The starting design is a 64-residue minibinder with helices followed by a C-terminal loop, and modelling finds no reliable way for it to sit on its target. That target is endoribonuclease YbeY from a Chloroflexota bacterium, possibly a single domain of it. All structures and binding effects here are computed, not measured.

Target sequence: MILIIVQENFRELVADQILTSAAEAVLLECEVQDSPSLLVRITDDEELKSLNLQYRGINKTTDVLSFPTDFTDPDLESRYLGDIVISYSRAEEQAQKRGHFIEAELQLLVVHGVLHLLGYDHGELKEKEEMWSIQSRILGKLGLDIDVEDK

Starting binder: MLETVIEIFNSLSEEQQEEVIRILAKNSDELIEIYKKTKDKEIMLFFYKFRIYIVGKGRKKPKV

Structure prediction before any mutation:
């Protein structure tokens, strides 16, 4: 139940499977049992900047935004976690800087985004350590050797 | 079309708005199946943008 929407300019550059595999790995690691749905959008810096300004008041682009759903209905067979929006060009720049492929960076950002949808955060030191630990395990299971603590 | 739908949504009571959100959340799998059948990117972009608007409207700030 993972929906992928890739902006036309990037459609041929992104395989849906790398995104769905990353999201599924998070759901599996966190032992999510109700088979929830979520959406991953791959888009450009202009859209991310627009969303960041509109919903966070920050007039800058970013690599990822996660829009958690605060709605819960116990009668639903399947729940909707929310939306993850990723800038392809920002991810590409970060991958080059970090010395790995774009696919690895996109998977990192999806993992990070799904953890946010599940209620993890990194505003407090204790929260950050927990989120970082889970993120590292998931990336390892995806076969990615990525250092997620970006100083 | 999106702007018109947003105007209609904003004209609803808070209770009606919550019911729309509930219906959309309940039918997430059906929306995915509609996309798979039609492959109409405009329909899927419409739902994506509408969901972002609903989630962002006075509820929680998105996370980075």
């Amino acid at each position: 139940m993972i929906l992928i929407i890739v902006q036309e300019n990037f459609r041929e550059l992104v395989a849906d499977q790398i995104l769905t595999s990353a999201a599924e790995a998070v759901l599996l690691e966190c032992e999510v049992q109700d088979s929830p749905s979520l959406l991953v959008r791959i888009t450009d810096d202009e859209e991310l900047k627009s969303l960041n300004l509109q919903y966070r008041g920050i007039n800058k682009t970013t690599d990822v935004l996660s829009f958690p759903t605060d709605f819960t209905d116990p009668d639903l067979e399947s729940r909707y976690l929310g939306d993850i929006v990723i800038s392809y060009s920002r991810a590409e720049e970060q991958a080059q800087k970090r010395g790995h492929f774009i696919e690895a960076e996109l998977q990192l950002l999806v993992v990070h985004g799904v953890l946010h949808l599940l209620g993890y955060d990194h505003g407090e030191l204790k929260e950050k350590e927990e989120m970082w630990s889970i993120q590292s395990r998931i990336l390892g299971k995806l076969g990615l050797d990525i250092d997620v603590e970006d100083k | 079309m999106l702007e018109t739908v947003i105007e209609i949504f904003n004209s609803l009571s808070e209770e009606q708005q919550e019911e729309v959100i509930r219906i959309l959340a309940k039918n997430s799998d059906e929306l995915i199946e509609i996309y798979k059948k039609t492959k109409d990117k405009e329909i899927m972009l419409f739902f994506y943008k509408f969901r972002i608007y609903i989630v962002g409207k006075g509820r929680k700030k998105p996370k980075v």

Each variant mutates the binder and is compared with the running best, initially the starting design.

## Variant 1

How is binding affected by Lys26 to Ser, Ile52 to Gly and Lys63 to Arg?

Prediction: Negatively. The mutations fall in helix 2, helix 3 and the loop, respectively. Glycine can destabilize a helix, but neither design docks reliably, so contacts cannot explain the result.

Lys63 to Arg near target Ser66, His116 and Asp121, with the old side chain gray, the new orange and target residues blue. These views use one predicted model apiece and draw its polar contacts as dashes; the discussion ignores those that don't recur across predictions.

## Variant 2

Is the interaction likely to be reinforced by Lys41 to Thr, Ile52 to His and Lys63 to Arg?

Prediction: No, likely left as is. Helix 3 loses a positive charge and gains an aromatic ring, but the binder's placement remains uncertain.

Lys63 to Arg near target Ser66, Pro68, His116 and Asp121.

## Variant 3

● **The task**
Among the lines above, find those with the string "binding" and copy them.

● **Answer section**
The starting design is a 64-residue minibinder with helices followed by a C-terminal loop, and modelling finds no reliable way for it to sit on its target. That target is endoribonuclease YbeY from a Chloroflexota bacterium, possibly a single domain of it. All structures and binding effects here are computed, not measured.
How is binding affected by Lys26 to Ser, Ile52 to Gly and Lys63 to Arg?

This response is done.